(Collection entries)
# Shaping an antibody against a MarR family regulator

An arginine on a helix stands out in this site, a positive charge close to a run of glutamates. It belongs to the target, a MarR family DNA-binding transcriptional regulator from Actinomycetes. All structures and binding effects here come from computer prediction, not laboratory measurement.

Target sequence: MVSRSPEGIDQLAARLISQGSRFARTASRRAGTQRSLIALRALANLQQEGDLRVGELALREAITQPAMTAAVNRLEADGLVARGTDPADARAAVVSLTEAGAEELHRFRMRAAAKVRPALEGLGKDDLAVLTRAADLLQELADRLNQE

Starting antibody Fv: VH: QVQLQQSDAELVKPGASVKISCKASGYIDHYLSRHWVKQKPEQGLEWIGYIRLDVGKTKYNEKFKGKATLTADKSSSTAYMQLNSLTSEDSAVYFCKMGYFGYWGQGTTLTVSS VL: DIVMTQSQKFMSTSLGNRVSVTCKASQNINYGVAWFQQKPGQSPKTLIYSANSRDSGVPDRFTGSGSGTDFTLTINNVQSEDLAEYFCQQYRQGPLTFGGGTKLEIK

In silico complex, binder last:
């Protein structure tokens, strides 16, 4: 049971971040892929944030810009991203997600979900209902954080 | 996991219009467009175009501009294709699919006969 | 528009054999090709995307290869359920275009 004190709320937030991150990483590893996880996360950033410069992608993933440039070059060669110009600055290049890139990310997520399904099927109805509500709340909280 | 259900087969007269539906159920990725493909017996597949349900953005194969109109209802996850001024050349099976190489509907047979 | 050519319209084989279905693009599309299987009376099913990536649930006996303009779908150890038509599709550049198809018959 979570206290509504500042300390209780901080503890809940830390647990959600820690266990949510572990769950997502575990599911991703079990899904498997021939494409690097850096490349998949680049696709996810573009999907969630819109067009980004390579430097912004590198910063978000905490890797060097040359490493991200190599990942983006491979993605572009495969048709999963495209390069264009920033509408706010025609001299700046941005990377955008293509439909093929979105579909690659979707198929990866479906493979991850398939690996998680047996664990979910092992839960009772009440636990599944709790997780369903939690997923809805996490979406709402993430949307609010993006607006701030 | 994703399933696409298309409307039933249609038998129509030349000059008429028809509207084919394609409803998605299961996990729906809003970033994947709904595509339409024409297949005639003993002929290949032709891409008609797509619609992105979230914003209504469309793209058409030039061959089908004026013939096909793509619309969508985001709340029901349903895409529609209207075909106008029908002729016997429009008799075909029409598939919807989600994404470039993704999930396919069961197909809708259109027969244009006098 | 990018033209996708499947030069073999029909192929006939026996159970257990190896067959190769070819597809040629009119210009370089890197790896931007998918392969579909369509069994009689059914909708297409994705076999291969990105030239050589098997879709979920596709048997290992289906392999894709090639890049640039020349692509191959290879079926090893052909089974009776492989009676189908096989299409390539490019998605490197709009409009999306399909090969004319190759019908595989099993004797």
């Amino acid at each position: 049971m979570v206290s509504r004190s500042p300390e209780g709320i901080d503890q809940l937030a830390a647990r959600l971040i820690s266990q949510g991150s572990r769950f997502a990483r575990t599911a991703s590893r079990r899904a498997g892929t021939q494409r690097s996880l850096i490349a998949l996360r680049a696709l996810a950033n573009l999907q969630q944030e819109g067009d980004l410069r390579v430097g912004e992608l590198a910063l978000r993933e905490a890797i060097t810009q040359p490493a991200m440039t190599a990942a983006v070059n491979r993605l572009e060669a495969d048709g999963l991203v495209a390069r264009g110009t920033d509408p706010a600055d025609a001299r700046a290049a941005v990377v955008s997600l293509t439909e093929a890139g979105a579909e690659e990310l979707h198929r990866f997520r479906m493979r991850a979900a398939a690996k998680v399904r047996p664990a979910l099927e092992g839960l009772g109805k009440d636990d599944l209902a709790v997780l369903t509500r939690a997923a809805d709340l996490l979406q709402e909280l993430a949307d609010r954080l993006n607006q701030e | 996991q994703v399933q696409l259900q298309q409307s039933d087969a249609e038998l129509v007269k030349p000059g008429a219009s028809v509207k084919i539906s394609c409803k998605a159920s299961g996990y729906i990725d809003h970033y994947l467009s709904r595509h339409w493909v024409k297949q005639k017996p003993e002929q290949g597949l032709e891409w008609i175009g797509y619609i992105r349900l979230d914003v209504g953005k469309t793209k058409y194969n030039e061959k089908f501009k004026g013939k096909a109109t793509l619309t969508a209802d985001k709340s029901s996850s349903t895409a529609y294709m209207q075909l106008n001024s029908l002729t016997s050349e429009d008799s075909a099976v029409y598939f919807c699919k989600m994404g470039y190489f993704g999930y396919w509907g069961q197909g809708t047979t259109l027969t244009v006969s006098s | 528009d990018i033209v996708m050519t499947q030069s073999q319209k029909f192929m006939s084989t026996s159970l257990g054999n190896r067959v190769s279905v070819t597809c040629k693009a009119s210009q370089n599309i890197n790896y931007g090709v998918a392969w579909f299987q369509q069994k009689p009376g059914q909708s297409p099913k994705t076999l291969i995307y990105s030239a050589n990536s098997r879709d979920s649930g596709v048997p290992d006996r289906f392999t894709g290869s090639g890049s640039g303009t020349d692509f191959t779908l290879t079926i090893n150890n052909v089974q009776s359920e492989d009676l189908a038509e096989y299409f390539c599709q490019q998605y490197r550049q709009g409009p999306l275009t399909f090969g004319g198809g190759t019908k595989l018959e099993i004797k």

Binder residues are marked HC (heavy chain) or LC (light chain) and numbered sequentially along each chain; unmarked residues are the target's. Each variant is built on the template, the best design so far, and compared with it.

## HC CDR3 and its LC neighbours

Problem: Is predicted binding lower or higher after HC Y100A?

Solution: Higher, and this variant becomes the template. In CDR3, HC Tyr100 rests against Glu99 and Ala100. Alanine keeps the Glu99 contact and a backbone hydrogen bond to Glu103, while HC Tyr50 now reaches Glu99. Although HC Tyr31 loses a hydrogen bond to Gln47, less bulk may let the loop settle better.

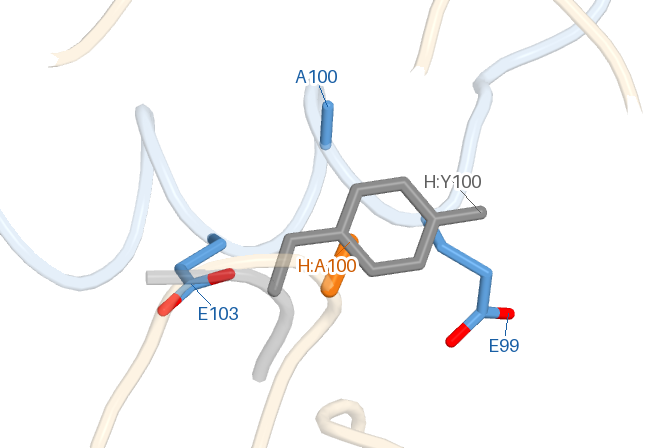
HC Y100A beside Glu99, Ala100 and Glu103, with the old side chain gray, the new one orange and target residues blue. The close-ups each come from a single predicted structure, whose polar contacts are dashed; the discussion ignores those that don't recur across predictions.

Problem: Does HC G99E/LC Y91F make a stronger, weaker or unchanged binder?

▸ REQUIRED ACTION: What is needed is an exact printout of every record above, with the pictures left out.

▸ TASK RESULT:
# Shaping an antibody against a MarR family regulator

An arginine on a helix stands out in this site, a positive charge close to a run of glutamates. It belongs to the target, a MarR family DNA-binding transcriptional regulator from Actinomycetes. All structures and binding effects here come from computer prediction, not laboratory measurement.

Target sequence: MVSRSPEGIDQLAARLISQGSRFARTASRRAGTQRSLIALRALANLQQEGDLRVGELALREAITQPAMTAAVNRLEADGLVARGTDPADARAAVVSLTEAGAEELHRFRMRAAAKVRPALEGLGKDDLAVLTRAADLLQELADRLNQE

Starting antibody Fv: VH: QVQLQQSDAELVKPGASVKISCKASGYIDHYLSRHWVKQKPEQGLEWIGYIRLDVGKTKYNEKFKGKATLTADKSSSTAYMQLNSLTSEDSAVYFCKMGYFGYWGQGTTLTVSS VL: DIVMTQSQKFMSTSLGNRVSVTCKASQNINYGVAWFQQKPGQSPKTLIYSANSRDSGVPDRFTGSGSGTDFTLTINNVQSEDLAEYFCQQYRQGPLTFGGGTKLEIK

In silico complex, binder last:
């Protein structure tokens, strides 16, 4: 049971971040892929944030810009991203997600979900209902954080 | 996991219009467009175009501009294709699919006969 | 528009054999090709995307290869359920275009 004190709320937030991150990483590893996880996360950033410069992608993933440039070059060669110009600055290049890139990310997520399904099927109805509500709340909280 | 259900087969007269539906159920990725493909017996597949349900953005194969109109209802996850001024050349099976190489509907047979 | 050519319209084989279905693009599309299987009376099913990536649930006996303009779908150890038509599709550049198809018959 979570206290509504500042300390209780901080503890809940830390647990959600820690266990949510572990769950997502575990599911991703079990899904498997021939494409690097850096490349998949680049696709996810573009999907969630819109067009980004390579430097912004590198910063978000905490890797060097040359490493991200190599990942983006491979993605572009495969048709999963495209390069264009920033509408706010025609001299700046941005990377955008293509439909093929979105579909690659979707198929990866479906493979991850398939690996998680047996664990979910092992839960009772009440636990599944709790997780369903939690997923809805996490979406709402993430949307609010993006607006701030 | 994703399933696409298309409307039933249609038998129509030349000059008429028809509207084919394609409803998605299961996990729906809003970033994947709904595509339409024409297949005639003993002929290949032709891409008609797509619609992105979230914003209504469309793209058409030039061959089908004026013939096909793509619309969508985001709340029901349903895409529609209207075909106008029908002729016997429009008799075909029409598939919807989600994404470039993704999930396919069961197909809708259109027969244009006098 | 990018033209996708499947030069073999029909192929006939026996159970257990190896067959190769070819597809040629009119210009370089890197790896931007998918392969579909369509069994009689059914909708297409994705076999291969990105030239050589098997879709979920596709048997290992289906392999894709090639890049640039020349692509191959290879079926090893052909089974009776492989009676189908096989299409390539490019998605490197709009409009999306399909090969004319190759019908595989099993004797």
């Amino acid at each position: 049971m979570v206290s509504r004190s500042p300390e209780g709320i901080d503890q809940l937030a830390a647990r959600l971040i820690s266990q949510g991150s572990r769950f997502a990483r575990t599911a991703s590893r079990r899904a498997g892929t021939q494409r690097s996880l850096i490349a998949l996360r680049a696709l996810a950033n573009l999907q969630q944030e819109g067009d980004l410069r390579v430097g912004e992608l590198a910063l978000r993933e905490a890797i060097t810009q040359p490493a991200m440039t190599a990942a983006v070059n491979r993605l572009e060669a495969d048709g999963l991203v495209a390069r264009g110009t920033d509408p706010a600055d025609a001299r700046a290049a941005v990377v955008s997600l293509t439909e093929a890139g979105a579909e690659e990310l979707h198929r990866f997520r479906m493979r991850a979900a398939a690996k998680v399904r047996p664990a979910l099927e092992g839960l009772g109805k009440d636990d599944l209902a709790v997780l369903t509500r939690a997923a809805d709340l996490l979406q709402e909280l993430a949307d609010r954080l993006n607006q701030e | 996991q994703v399933q696409l259900q298309q409307s039933d087969a249609e038998l129509v007269k030349p000059g008429a219009s028809v509207k084919i539906s394609c409803k998605a159920s299961g996990y729906i990725d809003h970033y994947l467009s709904r595509h339409w493909v024409k297949q005639k017996p003993e002929q290949g597949l032709e891409w008609i175009g797509y619609i992105r349900l979230d914003v209504g953005k469309t793209k058409y194969n030039e061959k089908f501009k004026g013939k096909a109109t793509l619309t969508a209802d985001k709340s029901s996850s349903t895409a529609y294709m209207q075909l106008n001024s029908l002729t016997s050349e429009d008799s075909a099976v029409y598939f919807c699919k989600m994404g470039y190489f993704g999930y396919w509907g069961q197909g809708t047979t259109l027969t244009v006969s006098s | 528009d990018i033209v996708m050519t499947q030069s073999q319209k029909f192929m006939s084989t026996s159970l257990g054999n190896r067959v190769s279905v070819t597809c040629k693009a009119s210009q370089n599309i890197n790896y931007g090709v998918a392969w579909f299987q369509q069994k009689p009376g059914q909708s297409p099913k994705t076999l291969i995307y990105s030239a050589n990536s098997r879709d979920s649930g596709v048997p290992d006996r289906f392999t894709g290869s090639g890049s640039g303009t020349d692509f191959t779908l290879t079926i090893n150890n052909v089974q009776s359920e492989d009676l189908a038509e096989y299409f390539c599709q490019q998605y490197r550049q709009g409009p999306l275009t399909f090969g004319g198809g190759t019908k595989l018959e099993i004797k």

Binder residues are marked HC (heavy chain) or LC (light chain) and numbered sequentially along each chain; unmarked residues are the target's. Each variant is built on the template, the best design so far, and compared with it.

## HC CDR3 and its LC neighbours

Problem: Is predicted binding lower or higher after HC Y100A?

Solution: Higher, and this variant becomes the template. In CDR3, HC Tyr100 rests against Glu99 and Ala100. Alanine keeps the Glu99 contact and a backbone hydrogen bond to Glu103, while HC Tyr50 now reaches Glu99. Although HC Tyr31 loses a hydrogen bond to Gln47, less bulk may let the loop settle better.

HC Y100A beside Glu99, Ala100 and Glu103, with the old side chain gray, the new one orange and target residues blue. The close-ups each come from a single predicted structure, whose polar contacts are dashed; the discussion ignores those that don't recur across predictions.

Problem: Does HC G99E/LC Y91F make a stronger, weaker or unchanged binder?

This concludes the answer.